(Records excerpted from a collection)
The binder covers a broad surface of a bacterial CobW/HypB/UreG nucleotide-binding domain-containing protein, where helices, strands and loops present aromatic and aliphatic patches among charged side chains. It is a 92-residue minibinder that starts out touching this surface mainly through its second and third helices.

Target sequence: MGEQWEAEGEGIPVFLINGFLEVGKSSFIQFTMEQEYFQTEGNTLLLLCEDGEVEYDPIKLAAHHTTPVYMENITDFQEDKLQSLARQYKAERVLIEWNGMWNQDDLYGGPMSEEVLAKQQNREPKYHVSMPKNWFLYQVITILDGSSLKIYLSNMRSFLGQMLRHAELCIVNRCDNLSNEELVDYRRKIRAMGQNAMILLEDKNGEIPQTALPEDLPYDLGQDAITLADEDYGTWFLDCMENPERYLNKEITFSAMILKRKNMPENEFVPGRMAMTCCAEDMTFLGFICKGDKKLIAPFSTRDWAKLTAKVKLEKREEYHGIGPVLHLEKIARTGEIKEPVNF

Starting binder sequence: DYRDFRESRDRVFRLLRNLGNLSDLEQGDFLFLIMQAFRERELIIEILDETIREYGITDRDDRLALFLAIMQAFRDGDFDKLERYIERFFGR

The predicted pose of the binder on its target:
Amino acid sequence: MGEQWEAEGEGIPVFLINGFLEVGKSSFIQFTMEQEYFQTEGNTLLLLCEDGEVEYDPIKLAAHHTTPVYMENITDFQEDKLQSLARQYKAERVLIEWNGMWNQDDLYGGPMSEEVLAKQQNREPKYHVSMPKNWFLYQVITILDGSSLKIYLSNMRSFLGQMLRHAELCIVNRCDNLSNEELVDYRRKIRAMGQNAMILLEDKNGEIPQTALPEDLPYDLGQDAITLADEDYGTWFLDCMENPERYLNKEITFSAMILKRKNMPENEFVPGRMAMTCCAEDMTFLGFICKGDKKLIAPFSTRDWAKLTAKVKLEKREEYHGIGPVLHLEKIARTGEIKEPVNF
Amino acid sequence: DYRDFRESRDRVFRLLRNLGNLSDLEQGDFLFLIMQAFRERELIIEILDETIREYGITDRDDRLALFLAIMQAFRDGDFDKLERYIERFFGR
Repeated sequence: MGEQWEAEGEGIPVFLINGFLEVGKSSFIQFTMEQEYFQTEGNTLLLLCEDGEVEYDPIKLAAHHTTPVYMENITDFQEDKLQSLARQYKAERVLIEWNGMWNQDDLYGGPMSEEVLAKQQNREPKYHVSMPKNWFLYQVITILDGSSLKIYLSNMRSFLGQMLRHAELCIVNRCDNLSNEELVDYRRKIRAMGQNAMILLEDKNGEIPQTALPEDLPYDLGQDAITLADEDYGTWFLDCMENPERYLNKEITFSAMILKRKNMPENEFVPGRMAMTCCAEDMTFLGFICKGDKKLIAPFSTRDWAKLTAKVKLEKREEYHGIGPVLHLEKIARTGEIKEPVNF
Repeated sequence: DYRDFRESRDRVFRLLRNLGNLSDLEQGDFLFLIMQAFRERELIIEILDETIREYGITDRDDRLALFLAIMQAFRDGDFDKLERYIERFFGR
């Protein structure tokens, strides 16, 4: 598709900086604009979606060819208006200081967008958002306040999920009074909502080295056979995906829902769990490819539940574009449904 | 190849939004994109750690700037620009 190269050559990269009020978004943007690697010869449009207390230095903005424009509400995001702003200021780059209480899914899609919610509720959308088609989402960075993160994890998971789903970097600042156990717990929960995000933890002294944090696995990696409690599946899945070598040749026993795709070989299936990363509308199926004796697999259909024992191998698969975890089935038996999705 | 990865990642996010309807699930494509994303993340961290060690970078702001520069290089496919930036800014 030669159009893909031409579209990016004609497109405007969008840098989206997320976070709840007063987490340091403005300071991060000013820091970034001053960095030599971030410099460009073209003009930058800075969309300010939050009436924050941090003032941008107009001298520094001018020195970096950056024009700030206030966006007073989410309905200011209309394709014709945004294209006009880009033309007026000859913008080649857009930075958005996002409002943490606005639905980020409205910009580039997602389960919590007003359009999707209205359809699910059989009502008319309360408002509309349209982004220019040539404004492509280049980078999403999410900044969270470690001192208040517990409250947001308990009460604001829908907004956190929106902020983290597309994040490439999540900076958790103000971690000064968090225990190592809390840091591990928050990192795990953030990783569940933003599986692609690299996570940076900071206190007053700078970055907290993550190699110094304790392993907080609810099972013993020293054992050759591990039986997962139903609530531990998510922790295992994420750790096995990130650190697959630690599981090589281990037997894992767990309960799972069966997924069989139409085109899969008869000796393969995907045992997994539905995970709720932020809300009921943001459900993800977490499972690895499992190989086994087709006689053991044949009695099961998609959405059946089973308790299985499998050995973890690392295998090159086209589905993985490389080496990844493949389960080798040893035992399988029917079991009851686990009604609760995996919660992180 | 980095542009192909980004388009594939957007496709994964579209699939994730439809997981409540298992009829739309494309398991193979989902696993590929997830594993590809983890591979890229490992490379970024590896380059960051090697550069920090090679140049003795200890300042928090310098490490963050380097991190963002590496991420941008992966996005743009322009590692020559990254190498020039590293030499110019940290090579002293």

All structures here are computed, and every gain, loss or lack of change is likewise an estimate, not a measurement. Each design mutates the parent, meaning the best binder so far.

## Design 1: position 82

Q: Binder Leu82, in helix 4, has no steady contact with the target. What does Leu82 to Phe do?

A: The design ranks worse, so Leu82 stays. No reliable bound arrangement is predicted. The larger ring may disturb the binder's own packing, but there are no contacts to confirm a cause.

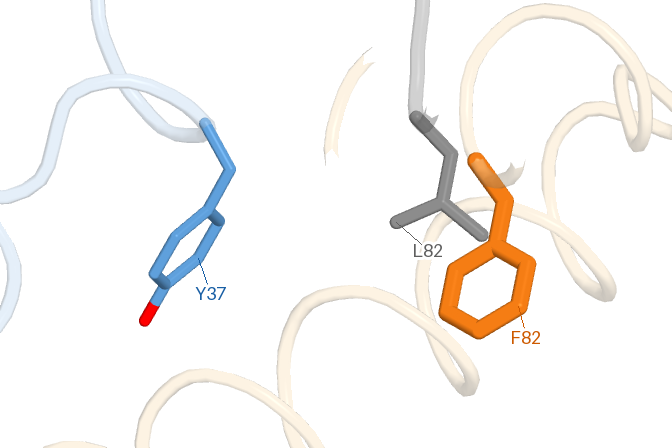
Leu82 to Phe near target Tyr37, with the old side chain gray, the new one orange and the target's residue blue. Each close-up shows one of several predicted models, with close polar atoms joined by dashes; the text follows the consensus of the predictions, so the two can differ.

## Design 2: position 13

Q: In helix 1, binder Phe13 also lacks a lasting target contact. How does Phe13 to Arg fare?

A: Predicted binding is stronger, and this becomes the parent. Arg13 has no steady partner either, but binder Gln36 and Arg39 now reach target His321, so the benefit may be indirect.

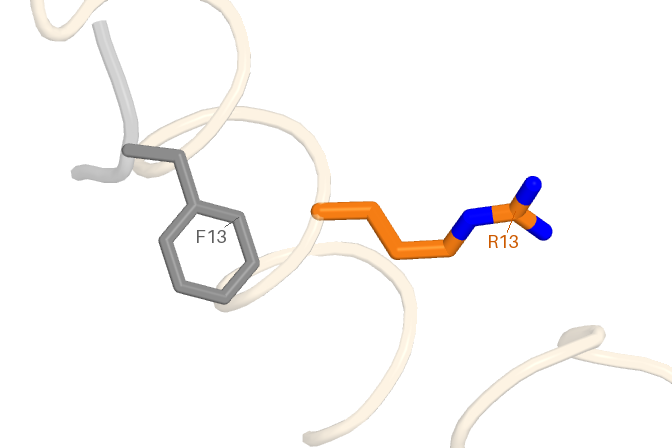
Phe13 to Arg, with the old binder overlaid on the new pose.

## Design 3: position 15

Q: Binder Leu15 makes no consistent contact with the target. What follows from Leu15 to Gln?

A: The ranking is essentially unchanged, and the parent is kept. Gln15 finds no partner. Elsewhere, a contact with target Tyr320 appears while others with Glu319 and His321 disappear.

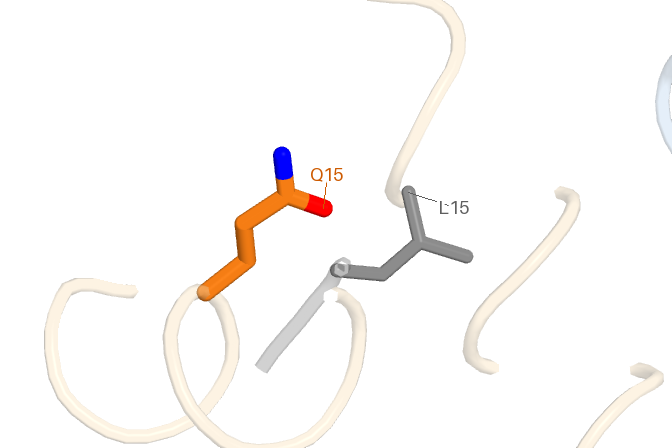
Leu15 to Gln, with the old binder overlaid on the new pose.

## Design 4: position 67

### What is needed
Except for pictures, copy the records above exactly.

### Your solution
The binder covers a broad surface of a bacterial CobW/HypB/UreG nucleotide-binding domain-containing protein, where helices, strands and loops present aromatic and aliphatic patches among charged side chains. It is a 92-residue minibinder that starts out touching this surface mainly through its second and third helices.

Target sequence: MGEQWEAEGEGIPVFLINGFLEVGKSSFIQFTMEQEYFQTEGNTLLLLCEDGEVEYDPIKLAAHHTTPVYMENITDFQEDKLQSLARQYKAERVLIEWNGMWNQDDLYGGPMSEEVLAKQQNREPKYHVSMPKNWFLYQVITILDGSSLKIYLSNMRSFLGQMLRHAELCIVNRCDNLSNEELVDYRRKIRAMGQNAMILLEDKNGEIPQTALPEDLPYDLGQDAITLADEDYGTWFLDCMENPERYLNKEITFSAMILKRKNMPENEFVPGRMAMTCCAEDMTFLGFICKGDKKLIAPFSTRDWAKLTAKVKLEKREEYHGIGPVLHLEKIARTGEIKEPVNF

Starting binder sequence: DYRDFRESRDRVFRLLRNLGNLSDLEQGDFLFLIMQAFRERELIIEILDETIREYGITDRDDRLALFLAIMQAFRDGDFDKLERYIERFFGR

The predicted pose of the binder on its target:
Amino acid sequence: MGEQWEAEGEGIPVFLINGFLEVGKSSFIQFTMEQEYFQTEGNTLLLLCEDGEVEYDPIKLAAHHTTPVYMENITDFQEDKLQSLARQYKAERVLIEWNGMWNQDDLYGGPMSEEVLAKQQNREPKYHVSMPKNWFLYQVITILDGSSLKIYLSNMRSFLGQMLRHAELCIVNRCDNLSNEELVDYRRKIRAMGQNAMILLEDKNGEIPQTALPEDLPYDLGQDAITLADEDYGTWFLDCMENPERYLNKEITFSAMILKRKNMPENEFVPGRMAMTCCAEDMTFLGFICKGDKKLIAPFSTRDWAKLTAKVKLEKREEYHGIGPVLHLEKIARTGEIKEPVNF
Amino acid sequence: DYRDFRESRDRVFRLLRNLGNLSDLEQGDFLFLIMQAFRERELIIEILDETIREYGITDRDDRLALFLAIMQAFRDGDFDKLERYIERFFGR
Repeated sequence: MGEQWEAEGEGIPVFLINGFLEVGKSSFIQFTMEQEYFQTEGNTLLLLCEDGEVEYDPIKLAAHHTTPVYMENITDFQEDKLQSLARQYKAERVLIEWNGMWNQDDLYGGPMSEEVLAKQQNREPKYHVSMPKNWFLYQVITILDGSSLKIYLSNMRSFLGQMLRHAELCIVNRCDNLSNEELVDYRRKIRAMGQNAMILLEDKNGEIPQTALPEDLPYDLGQDAITLADEDYGTWFLDCMENPERYLNKEITFSAMILKRKNMPENEFVPGRMAMTCCAEDMTFLGFICKGDKKLIAPFSTRDWAKLTAKVKLEKREEYHGIGPVLHLEKIARTGEIKEPVNF
Repeated sequence: DYRDFRESRDRVFRLLRNLGNLSDLEQGDFLFLIMQAFRERELIIEILDETIREYGITDRDDRLALFLAIMQAFRDGDFDKLERYIERFFGR
């Protein structure tokens, strides 16, 4: 598709900086604009979606060819208006200081967008958002306040999920009074909502080295056979995906829902769990490819539940574009449904 | 190849939004994109750690700037620009 190269050559990269009020978004943007690697010869449009207390230095903005424009509400995001702003200021780059209480899914899609919610509720959308088609989402960075993160994890998971789903970097600042156990717990929960995000933890002294944090696995990696409690599946899945070598040749026993795709070989299936990363509308199926004796697999259909024992191998698969975890089935038996999705 | 990865990642996010309807699930494509994303993340961290060690970078702001520069290089496919930036800014 030669159009893909031409579209990016004609497109405007969008840098989206997320976070709840007063987490340091403005300071991060000013820091970034001053960095030599971030410099460009073209003009930058800075969309300010939050009436924050941090003032941008107009001298520094001018020195970096950056024009700030206030966006007073989410309905200011209309394709014709945004294209006009880009033309007026000859913008080649857009930075958005996002409002943490606005639905980020409205910009580039997602389960919590007003359009999707209205359809699910059989009502008319309360408002509309349209982004220019040539404004492509280049980078999403999410900044969270470690001192208040517990409250947001308990009460604001829908907004956190929106902020983290597309994040490439999540900076958790103000971690000064968090225990190592809390840091591990928050990192795990953030990783569940933003599986692609690299996570940076900071206190007053700078970055907290993550190699110094304790392993907080609810099972013993020293054992050759591990039986997962139903609530531990998510922790295992994420750790096995990130650190697959630690599981090589281990037997894992767990309960799972069966997924069989139409085109899969008869000796393969995907045992997994539905995970709720932020809300009921943001459900993800977490499972690895499992190989086994087709006689053991044949009695099961998609959405059946089973308790299985499998050995973890690392295998090159086209589905993985490389080496990844493949389960080798040893035992399988029917079991009851686990009604609760995996919660992180 | 980095542009192909980004388009594939957007496709994964579209699939994730439809997981409540298992009829739309494309398991193979989902696993590929997830594993590809983890591979890229490992490379970024590896380059960051090697550069920090090679140049003795200890300042928090310098490490963050380097991190963002590496991420941008992966996005743009322009590692020559990254190498020039590293030499110019940290090579002293």

All structures here are computed, and every gain, loss or lack of change is likewise an estimate, not a measurement. Each design mutates the parent, meaning the best binder so far.

## Design 1: position 82

Q: Binder Leu82, in helix 4, has no steady contact with the target. What does Leu82 to Phe do?

A: The design ranks worse, so Leu82 stays. No reliable bound arrangement is predicted. The larger ring may disturb the binder's own packing, but there are no contacts to confirm a cause.

Leu82 to Phe near target Tyr37, with the old side chain gray, the new one orange and the target's residue blue. Each close-up shows one of several predicted models, with close polar atoms joined by dashes; the text follows the consensus of the predictions, so the two can differ.

## Design 2: position 13

Q: In helix 1, binder Phe13 also lacks a lasting target contact. How does Phe13 to Arg fare?

A: Predicted binding is stronger, and this becomes the parent. Arg13 has no steady partner either, but binder Gln36 and Arg39 now reach target His321, so the benefit may be indirect.

Phe13 to Arg, with the old binder overlaid on the new pose.

## Design 3: position 15

Q: Binder Leu15 makes no consistent contact with the target. What follows from Leu15 to Gln?

A: The ranking is essentially unchanged, and the parent is kept. Gln15 finds no partner. Elsewhere, a contact with target Tyr320 appears while others with Glu319 and His321 disappear.

Leu15 to Gln, with the old binder overlaid on the new pose.

## Design 4: position 67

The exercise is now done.